Héctor Rojas negó con la cabeza mientras hablaba.
—Conseguí una muestra de las anfetaminas que se tomó el hombre el día que se quedó dormido en el coche con su hijo —explicó con gesto sombrío—. Las envié a analizar. No eran anfetaminas. En lugar de estimulantes contenían un potente somnífero. No había confundido las píldoras. Alguien le vendió unos fármacos manipulados a propósito.
—¡Eso es horrible! —exclamó Carla—. ¿Por qué iba alguien a hacer eso?
Héctor Rojas frunció los labios, manteniendo una seriedad solemne y pesada en los ojos.
—Porque quería matar al bebé y responsabilizar al padre.
Carla le observó con la boca abierta. No podía creer que alguien fuese capaz de planear algo semejante.
—Sé que cuesta creer —asintió el funcionario—. Cuesta creer que alguien pueda ser tan retorcido para hacer algo así. Pero estoy convencido de que eso era exactamente lo que pretendía.
—No estoy seguro de entenderle —intervino Isaac—. ¿Quiere decir que cuando alguien le vendió somníferos en lugar de anfetaminas ya tenía en mente matar al bebé?
Héctor Rojas asintió con los labios fruncidos.
—Cuesta creerlo —dijo Isaac—. ¿Cómo podía adivinar nadie que se quedaría dormido precisamente en el interior del coche con su hijo? Para planear algo tan perverso tendría que conocer con exactitud los hábitos y costumbres de ese hombre, saber que ingería los fármacos por la mañana, que llevaba a su hijo a la guardería, cada cosa y a qué hora…
—Tiene usted razón. Y esa es precisamente la clave del asunto —respondió el funcionario señalando con un dedo al pecho de Isaac—. ¿Recuerdan que les comenté que el hombre tenía otra hija adolescente de catorce años? Cuando hablé con ella descubrí que la relación entre ella y su padre no era precisamente buena. Según pude averiguar, hacía meses que no se hablaban.

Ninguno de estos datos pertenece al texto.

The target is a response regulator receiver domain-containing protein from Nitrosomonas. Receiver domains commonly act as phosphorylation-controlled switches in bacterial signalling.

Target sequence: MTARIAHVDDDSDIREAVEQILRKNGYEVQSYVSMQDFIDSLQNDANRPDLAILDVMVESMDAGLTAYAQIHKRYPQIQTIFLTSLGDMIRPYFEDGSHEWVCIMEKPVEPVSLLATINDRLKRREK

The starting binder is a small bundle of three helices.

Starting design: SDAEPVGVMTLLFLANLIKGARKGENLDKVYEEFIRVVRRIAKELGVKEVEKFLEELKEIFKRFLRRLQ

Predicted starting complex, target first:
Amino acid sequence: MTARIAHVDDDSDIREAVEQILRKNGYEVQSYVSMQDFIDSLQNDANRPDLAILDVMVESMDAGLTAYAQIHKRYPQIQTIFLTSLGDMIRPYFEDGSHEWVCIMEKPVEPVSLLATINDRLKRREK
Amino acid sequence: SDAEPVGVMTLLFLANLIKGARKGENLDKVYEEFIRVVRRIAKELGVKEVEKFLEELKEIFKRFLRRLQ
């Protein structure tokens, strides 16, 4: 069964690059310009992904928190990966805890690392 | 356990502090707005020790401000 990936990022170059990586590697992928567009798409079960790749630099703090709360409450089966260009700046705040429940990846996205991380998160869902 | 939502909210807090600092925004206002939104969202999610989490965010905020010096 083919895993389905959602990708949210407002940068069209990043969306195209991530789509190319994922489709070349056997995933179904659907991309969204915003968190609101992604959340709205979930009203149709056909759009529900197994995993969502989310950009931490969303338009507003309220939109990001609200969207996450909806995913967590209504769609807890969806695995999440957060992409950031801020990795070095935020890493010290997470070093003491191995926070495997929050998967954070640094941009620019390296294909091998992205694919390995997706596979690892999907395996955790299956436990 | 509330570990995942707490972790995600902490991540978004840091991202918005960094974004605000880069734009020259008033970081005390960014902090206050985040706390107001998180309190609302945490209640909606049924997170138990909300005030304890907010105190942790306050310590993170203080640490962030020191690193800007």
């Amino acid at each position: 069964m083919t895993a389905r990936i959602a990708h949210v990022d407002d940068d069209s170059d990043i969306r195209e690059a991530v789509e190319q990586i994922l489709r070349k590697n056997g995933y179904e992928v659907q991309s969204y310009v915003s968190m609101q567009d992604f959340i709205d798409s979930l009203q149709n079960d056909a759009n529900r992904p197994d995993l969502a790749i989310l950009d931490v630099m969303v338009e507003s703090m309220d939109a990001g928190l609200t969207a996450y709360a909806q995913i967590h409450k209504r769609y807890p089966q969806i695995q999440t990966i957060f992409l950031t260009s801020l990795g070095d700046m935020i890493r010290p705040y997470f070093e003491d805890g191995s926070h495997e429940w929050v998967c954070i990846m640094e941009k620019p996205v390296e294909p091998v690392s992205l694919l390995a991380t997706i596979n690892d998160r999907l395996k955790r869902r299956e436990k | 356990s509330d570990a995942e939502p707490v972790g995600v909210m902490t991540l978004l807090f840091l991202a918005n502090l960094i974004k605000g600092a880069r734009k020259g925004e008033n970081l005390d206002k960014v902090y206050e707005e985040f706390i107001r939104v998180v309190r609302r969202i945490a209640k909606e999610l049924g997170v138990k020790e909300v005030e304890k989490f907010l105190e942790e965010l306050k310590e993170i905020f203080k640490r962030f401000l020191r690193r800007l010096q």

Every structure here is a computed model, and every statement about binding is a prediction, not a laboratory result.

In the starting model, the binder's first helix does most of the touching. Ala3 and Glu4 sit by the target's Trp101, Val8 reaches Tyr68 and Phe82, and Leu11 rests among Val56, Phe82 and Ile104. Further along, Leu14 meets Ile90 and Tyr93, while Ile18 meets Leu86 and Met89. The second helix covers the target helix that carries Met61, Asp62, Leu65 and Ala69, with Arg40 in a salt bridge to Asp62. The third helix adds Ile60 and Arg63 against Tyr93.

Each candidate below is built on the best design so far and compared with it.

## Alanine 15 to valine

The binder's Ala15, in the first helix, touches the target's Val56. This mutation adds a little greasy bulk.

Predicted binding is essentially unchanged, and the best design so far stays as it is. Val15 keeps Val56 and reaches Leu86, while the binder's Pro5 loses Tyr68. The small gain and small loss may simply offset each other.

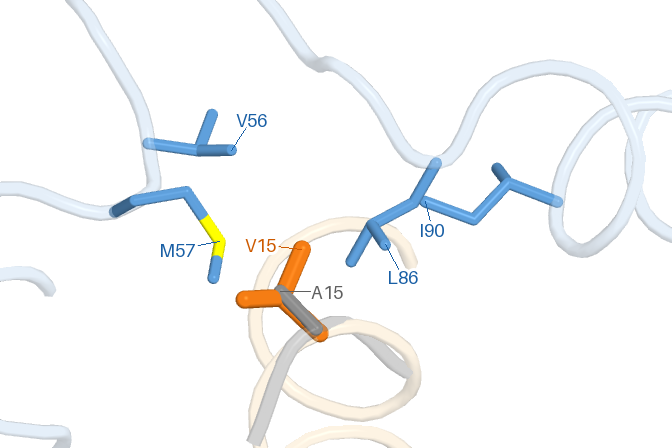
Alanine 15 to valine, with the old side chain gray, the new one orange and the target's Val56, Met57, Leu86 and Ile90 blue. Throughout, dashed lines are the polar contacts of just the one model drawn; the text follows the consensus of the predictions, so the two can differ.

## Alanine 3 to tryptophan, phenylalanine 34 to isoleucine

—¿Cree que su hija tuvo algo que ver en lo ocurrido? —preguntó Carla abriendo mucho los ojos.
—No intencionadamente. —Héctor Rojas levantó el dedo índice y negó con la cabeza inclinada, haciéndose eco de la incredulidad de Carla—. Pero alguien la utilizó para sonsacarle información sobre los hábitos de su padre. Verán, pude entrevistarme con la joven. Cuando la conocí presentaba un cuadro grave de anorexia. Ya saben lo fácil que es manipular a ese tipo de adolescentes que tienen la autoestima baja. Mi impresión es que estamos ante un sujeto que entiende muy bien la psicología de los jóvenes, sabe cómo ganárselos. La adolescencia es un periodo emocional muy inestable. ¿Tienen hijos?

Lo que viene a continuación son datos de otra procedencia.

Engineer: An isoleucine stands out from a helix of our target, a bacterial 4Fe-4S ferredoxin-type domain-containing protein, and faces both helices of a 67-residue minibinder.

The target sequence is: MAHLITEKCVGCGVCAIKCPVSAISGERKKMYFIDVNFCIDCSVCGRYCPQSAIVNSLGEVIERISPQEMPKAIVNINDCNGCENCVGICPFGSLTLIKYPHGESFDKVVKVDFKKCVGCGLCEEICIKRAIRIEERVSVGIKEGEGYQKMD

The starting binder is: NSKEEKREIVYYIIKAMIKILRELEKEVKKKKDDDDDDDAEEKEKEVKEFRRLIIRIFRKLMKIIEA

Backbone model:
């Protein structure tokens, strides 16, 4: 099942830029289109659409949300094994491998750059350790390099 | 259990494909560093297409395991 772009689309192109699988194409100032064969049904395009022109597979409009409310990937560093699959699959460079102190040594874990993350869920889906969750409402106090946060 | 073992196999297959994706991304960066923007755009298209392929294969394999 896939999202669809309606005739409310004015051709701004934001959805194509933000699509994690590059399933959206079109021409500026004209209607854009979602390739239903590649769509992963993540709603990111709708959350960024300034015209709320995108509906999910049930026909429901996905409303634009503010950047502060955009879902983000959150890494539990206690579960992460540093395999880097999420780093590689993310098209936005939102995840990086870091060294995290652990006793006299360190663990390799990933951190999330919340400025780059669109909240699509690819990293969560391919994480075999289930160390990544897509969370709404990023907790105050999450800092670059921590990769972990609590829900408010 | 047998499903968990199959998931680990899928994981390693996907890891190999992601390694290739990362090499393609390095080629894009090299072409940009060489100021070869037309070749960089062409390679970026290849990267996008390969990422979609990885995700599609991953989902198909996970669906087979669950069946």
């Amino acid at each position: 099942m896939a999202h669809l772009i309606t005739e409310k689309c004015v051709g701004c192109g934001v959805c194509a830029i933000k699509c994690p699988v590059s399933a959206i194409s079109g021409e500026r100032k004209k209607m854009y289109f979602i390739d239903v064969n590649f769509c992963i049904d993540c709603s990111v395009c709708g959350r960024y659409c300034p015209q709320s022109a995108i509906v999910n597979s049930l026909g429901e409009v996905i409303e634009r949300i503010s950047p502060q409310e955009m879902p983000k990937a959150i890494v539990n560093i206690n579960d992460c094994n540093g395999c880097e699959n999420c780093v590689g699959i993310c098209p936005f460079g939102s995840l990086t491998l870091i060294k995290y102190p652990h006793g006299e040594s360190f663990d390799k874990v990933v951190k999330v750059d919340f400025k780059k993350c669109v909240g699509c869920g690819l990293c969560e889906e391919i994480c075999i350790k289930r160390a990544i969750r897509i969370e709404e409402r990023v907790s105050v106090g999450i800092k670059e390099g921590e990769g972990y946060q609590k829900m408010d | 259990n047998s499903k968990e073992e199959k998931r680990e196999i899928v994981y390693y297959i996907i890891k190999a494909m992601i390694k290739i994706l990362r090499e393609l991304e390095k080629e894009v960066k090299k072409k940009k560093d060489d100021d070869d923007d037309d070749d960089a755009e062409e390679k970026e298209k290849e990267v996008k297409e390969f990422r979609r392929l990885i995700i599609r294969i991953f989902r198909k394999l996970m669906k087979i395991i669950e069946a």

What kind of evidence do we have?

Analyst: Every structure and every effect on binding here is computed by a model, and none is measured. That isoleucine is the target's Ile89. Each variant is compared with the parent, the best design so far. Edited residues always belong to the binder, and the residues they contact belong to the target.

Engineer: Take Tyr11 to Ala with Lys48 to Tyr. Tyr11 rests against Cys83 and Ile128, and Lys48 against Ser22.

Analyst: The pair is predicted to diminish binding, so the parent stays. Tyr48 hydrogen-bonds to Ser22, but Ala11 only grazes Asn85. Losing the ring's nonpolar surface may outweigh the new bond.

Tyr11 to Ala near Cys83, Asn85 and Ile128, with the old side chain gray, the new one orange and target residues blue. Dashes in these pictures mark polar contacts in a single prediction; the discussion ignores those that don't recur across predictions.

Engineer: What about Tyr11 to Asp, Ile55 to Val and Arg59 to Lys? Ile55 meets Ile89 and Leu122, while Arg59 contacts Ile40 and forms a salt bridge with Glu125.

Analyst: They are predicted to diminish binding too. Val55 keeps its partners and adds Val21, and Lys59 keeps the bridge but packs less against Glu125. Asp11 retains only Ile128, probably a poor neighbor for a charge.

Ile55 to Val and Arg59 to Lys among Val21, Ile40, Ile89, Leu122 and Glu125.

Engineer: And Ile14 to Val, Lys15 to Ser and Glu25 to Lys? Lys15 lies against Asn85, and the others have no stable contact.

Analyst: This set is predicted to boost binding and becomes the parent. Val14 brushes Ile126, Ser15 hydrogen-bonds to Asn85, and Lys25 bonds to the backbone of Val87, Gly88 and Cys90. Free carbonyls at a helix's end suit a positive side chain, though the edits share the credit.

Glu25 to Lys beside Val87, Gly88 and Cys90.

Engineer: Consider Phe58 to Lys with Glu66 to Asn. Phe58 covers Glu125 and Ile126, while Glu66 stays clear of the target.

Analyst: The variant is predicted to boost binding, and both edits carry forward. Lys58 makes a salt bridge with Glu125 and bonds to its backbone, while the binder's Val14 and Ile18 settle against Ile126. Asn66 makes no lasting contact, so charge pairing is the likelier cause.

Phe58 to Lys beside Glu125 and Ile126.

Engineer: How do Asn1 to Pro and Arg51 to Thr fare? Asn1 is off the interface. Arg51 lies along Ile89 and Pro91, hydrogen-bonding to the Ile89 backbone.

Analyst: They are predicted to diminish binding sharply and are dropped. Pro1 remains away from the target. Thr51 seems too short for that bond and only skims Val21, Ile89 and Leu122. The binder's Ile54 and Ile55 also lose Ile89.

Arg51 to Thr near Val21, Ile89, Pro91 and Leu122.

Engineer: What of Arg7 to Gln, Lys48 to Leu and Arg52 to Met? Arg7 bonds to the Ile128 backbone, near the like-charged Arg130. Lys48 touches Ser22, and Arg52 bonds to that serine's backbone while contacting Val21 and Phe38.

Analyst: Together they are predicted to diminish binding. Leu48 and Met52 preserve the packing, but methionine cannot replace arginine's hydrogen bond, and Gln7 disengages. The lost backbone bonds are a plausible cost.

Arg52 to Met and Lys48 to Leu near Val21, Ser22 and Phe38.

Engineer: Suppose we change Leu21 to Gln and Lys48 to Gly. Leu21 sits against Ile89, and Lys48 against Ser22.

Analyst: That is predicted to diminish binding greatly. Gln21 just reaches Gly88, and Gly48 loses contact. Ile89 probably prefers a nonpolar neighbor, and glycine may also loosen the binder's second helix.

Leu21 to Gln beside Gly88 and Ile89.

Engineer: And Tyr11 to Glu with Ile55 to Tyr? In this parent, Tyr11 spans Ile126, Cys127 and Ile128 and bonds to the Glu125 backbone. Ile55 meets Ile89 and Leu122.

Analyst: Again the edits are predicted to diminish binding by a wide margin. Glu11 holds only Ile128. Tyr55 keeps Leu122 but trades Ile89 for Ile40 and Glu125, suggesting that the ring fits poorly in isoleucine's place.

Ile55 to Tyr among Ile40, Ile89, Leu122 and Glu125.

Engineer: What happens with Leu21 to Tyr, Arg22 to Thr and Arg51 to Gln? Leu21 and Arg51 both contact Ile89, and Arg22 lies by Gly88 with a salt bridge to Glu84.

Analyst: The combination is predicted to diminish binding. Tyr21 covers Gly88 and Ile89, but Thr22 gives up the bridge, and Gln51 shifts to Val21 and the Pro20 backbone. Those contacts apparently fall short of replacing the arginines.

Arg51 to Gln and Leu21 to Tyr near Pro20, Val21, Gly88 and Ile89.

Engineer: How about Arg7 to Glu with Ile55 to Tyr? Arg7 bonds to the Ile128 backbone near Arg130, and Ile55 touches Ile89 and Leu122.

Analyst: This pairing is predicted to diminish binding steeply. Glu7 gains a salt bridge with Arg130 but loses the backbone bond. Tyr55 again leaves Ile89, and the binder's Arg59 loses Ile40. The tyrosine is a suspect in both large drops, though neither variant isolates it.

Carla negó con la cabeza con un movimiento rígido. Sintió que se le acaloraban las mejillas.
—Mi hermana y yo todavía estamos solteros —dijo Isaac con una sonrisa—. Aunque espero que algún día Carla me dé un precioso sobrino.
—Yo tengo una hija de veinte años —dijo Héctor Rojas. Una sonrisa se abrió paso en su rostro—. Afortunadamente, mi hija ya dejó atrás la etapa de la adolescencia. Sé muy bien lo difícil que resulta esa fase para los padres. Los jóvenes atraviesan un periodo de afirmación de su personalidad. Buscan continuamente respaldo y apoyo para sus ideas. Los adolescentes tienen la sensación de que sus padres no les entienden. Así que cuando alguien se identifica con sus problemas depositan en ellos toda su confianza. Los depredadores sexuales lo saben muy bien. Por eso les resulta tan fácil manipular y engañar a los jóvenes. Solo tienen que hacerles creer que les entienden, que les apoyan, a diferencia de sus padres, que intentan corregir a sus hijos y conducirles por un camino que los adolescentes rechazan. Mi impresión al hablar con esa chica fue que alguien la había manipulado a distancia. En internet. Ella misma debió de hablarle de los hábitos de su padre. El individuo vio la oportunidad de provocar la tragedia. Le sonsacó información. Averiguó que el padre consumía drogas. Supo que llevaba a su hijo pequeño a la guardería cada mañana en coche. Vio la oportunidad y planeó la tragedia.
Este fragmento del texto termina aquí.